Data for this exercise

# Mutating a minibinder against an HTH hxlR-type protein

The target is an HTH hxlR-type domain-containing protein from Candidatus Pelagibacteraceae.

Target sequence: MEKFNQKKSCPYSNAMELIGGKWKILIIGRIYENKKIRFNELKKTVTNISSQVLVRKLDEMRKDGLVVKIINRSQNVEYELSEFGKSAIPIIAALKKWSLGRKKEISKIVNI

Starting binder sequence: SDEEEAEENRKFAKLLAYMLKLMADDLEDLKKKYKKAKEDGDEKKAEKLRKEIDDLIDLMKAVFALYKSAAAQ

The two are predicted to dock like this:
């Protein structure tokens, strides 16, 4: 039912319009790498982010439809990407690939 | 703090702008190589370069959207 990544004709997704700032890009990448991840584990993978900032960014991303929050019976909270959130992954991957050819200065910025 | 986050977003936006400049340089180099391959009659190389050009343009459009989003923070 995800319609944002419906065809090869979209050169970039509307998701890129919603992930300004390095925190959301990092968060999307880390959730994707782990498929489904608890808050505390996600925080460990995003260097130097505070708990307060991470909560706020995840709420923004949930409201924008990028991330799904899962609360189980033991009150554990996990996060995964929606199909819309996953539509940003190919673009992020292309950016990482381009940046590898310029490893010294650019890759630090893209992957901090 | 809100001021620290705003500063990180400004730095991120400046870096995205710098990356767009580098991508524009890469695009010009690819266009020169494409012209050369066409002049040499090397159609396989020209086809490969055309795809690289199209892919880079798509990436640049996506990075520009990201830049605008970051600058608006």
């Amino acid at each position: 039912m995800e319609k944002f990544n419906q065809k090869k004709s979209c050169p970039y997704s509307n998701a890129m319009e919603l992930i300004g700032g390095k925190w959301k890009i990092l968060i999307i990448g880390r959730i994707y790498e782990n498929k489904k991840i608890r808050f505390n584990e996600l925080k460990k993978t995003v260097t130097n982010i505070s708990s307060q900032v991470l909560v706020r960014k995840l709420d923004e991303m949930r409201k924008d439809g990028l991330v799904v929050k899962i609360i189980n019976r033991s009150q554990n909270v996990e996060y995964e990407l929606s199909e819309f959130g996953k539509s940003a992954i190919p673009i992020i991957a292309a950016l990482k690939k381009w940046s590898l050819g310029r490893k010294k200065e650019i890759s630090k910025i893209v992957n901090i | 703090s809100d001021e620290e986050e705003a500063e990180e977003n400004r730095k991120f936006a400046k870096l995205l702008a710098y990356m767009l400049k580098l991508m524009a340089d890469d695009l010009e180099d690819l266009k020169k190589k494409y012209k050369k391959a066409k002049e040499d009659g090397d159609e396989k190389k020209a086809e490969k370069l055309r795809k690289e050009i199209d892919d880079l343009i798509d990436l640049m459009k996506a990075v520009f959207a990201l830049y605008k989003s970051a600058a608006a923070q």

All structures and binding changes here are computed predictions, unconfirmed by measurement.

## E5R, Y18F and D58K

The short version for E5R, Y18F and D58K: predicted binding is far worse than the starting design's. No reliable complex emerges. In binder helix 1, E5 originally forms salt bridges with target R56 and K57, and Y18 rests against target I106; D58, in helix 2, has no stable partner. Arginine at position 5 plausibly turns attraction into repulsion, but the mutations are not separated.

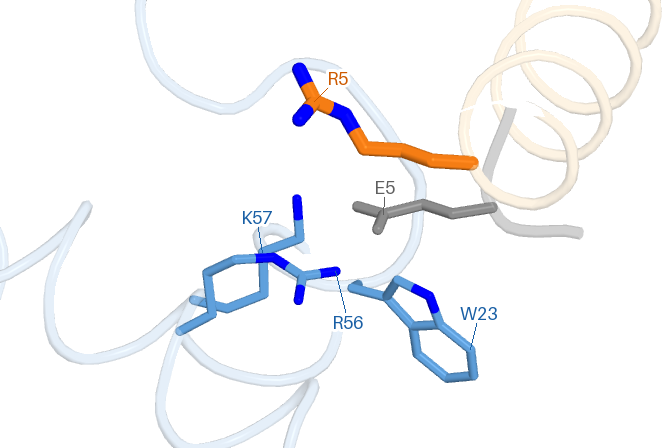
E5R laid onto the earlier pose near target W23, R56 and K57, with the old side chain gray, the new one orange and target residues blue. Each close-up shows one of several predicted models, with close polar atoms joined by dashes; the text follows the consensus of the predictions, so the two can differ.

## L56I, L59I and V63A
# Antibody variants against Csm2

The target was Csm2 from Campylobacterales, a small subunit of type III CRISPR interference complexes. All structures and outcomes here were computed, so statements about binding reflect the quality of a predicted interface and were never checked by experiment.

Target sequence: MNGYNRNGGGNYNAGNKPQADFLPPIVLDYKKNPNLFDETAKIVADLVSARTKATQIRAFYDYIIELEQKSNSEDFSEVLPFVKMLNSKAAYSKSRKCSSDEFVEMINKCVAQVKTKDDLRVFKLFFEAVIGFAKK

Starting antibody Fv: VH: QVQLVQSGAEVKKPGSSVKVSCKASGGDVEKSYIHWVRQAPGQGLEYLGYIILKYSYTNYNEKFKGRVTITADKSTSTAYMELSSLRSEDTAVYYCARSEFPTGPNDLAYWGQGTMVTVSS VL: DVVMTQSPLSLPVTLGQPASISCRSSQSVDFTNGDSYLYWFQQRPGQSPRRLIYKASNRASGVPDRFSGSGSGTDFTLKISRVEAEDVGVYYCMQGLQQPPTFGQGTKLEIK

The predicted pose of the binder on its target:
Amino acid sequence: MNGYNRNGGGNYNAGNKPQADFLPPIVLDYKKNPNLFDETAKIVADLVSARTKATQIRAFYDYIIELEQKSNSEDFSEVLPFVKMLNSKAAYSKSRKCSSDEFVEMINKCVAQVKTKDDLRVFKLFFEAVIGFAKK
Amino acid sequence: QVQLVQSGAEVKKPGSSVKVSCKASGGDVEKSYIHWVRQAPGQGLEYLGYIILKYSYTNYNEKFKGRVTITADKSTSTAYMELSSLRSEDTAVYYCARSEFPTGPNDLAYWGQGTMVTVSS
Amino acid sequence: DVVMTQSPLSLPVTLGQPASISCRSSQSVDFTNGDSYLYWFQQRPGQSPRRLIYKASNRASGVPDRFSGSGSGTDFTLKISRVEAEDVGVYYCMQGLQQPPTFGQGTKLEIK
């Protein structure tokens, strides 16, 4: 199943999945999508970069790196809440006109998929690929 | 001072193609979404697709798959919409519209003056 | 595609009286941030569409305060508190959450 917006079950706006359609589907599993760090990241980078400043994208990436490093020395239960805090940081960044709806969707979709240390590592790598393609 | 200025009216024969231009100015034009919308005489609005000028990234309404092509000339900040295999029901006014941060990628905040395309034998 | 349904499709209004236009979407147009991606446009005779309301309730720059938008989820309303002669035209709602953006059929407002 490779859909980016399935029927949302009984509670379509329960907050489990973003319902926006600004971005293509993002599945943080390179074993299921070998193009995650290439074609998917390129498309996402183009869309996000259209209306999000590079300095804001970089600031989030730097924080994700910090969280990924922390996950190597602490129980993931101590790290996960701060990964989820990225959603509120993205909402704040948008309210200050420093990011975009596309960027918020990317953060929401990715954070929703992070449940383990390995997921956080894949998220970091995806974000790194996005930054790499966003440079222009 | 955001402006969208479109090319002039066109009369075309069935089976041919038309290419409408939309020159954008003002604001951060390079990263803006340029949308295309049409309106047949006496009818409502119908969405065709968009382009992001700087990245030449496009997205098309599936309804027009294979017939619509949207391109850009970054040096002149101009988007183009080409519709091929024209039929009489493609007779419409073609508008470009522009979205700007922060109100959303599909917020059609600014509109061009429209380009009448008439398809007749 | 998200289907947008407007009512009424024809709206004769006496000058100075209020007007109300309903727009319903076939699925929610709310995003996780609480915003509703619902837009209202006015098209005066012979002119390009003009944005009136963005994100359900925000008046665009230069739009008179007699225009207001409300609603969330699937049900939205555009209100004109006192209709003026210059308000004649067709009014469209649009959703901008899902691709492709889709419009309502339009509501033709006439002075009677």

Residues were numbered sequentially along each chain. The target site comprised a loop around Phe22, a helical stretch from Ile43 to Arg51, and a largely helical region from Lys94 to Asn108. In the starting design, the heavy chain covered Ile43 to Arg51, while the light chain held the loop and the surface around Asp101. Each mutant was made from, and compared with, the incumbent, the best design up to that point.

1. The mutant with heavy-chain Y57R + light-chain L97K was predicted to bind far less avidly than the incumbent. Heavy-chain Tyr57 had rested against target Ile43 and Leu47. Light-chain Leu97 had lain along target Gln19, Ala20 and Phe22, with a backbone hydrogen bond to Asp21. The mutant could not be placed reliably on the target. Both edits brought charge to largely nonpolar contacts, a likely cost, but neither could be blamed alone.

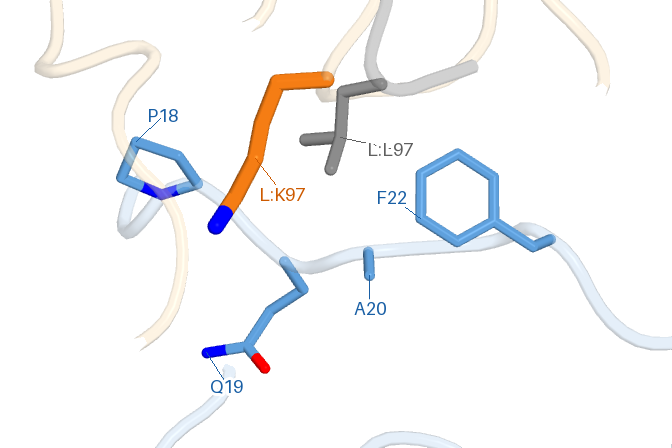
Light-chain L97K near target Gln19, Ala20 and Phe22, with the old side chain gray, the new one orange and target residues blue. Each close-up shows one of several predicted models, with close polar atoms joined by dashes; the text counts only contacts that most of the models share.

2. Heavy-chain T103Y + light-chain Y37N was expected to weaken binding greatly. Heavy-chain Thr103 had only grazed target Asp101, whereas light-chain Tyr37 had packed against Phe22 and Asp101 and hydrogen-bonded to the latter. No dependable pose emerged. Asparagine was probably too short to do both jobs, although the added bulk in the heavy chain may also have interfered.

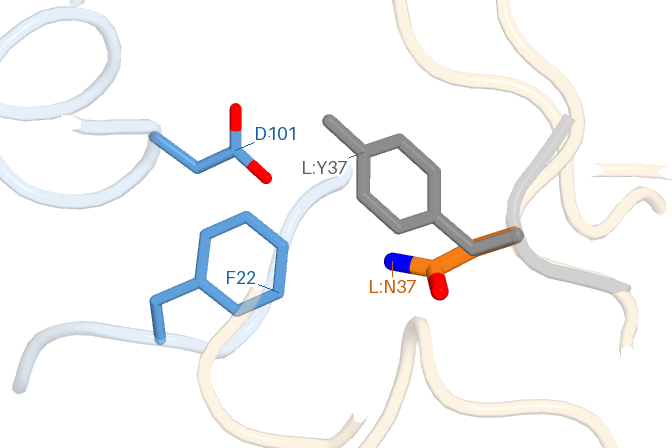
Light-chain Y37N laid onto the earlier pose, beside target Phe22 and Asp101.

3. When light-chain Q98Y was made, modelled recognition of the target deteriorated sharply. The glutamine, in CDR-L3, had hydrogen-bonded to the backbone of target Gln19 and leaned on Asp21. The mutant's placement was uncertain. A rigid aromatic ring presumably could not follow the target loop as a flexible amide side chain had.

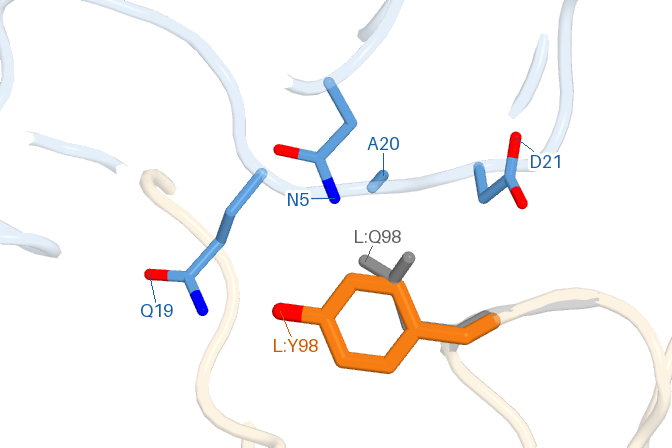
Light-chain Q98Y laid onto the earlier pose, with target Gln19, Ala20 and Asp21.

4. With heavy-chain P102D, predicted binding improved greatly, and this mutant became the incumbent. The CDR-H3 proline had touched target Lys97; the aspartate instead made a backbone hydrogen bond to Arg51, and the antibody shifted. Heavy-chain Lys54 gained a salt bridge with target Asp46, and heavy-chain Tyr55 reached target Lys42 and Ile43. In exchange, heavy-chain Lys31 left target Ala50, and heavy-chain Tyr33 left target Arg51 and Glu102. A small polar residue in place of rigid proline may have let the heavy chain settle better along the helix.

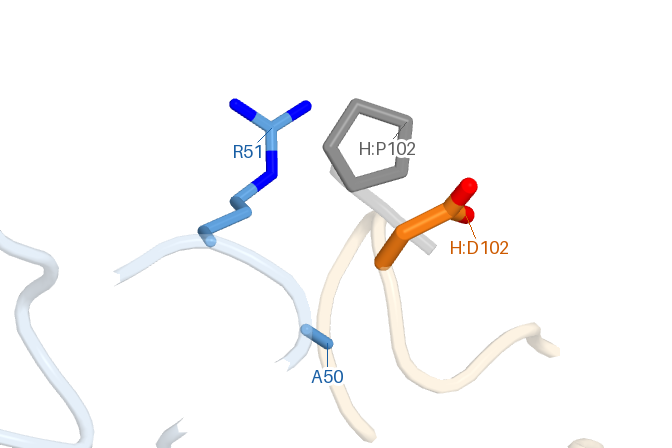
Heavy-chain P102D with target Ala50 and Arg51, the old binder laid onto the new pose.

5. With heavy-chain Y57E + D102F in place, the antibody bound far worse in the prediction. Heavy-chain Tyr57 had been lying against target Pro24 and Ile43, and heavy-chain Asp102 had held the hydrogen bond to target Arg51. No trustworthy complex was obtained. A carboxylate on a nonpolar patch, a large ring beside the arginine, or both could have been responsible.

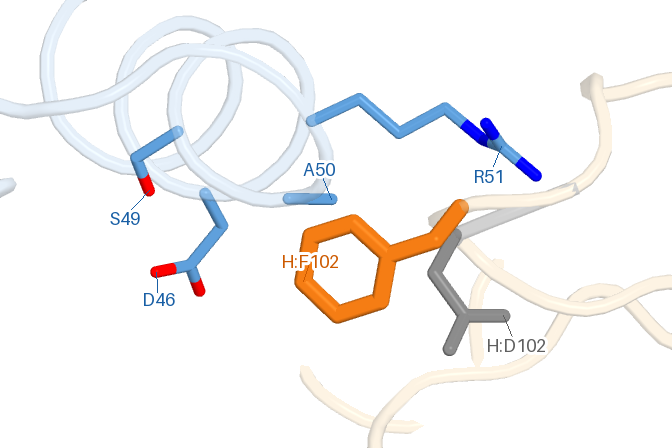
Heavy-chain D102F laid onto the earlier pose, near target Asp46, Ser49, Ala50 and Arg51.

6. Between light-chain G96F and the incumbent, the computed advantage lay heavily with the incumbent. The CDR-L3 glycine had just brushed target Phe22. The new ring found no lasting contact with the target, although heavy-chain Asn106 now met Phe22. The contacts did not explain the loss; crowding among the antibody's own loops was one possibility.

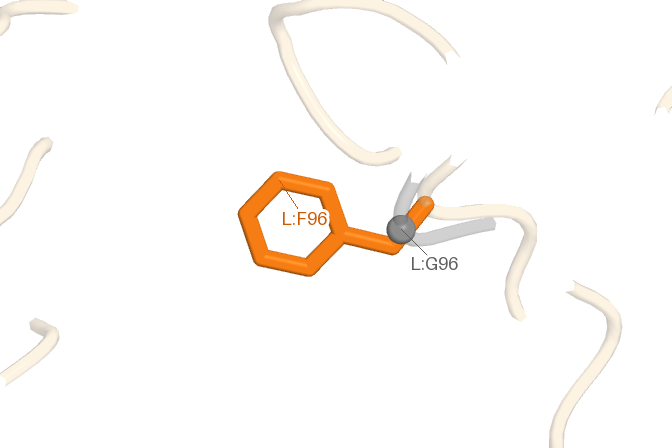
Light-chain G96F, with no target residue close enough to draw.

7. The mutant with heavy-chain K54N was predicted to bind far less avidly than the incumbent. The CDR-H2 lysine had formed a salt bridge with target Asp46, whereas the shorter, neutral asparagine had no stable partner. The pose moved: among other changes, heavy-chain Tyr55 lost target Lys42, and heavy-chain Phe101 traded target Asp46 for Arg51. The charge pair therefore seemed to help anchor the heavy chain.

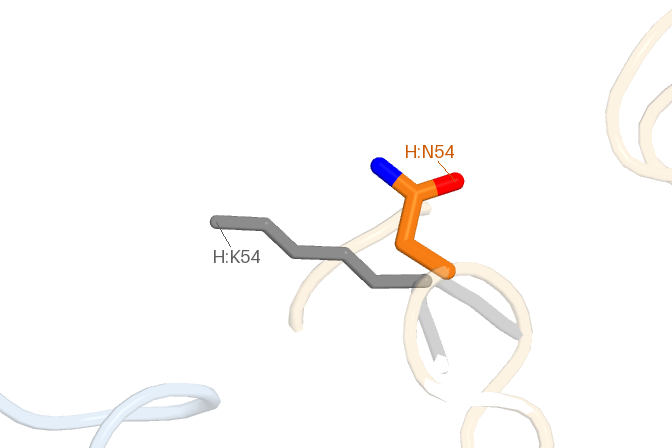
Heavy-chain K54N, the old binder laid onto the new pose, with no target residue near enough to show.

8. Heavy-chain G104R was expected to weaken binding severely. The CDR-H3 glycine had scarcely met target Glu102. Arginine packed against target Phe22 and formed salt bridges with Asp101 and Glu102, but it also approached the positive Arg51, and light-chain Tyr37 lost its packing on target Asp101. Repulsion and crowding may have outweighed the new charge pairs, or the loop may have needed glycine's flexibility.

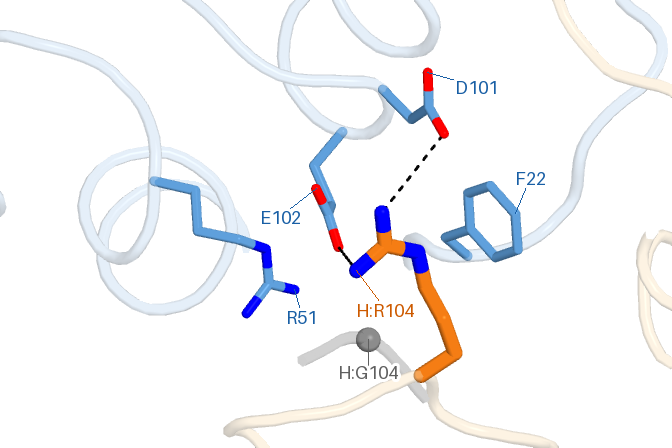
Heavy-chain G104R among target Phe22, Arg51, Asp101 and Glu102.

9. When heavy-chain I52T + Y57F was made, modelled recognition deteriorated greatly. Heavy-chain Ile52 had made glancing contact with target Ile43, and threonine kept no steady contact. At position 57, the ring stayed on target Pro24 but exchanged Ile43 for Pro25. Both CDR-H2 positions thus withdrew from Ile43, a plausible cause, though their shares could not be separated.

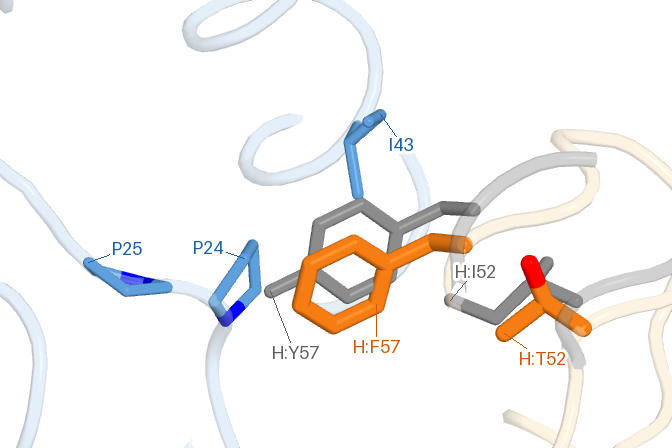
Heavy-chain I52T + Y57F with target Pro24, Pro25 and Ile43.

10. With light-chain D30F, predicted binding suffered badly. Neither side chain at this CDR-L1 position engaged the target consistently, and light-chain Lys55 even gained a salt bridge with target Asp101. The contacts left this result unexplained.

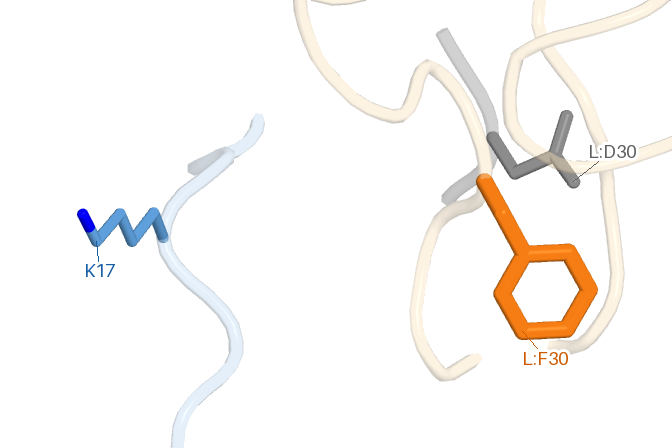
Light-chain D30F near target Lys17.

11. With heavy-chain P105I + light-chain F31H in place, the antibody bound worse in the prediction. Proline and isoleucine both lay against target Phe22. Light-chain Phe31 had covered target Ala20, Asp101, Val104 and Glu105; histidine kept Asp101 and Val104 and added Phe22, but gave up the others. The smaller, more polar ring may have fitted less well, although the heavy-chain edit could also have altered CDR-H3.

About this exercise
Filter the records for lines holding the string "hxlR". Copy each one.

Result of the exercise
# Mutating a minibinder against an HTH hxlR-type protein
The target is an HTH hxlR-type domain-containing protein from Candidatus Pelagibacteraceae.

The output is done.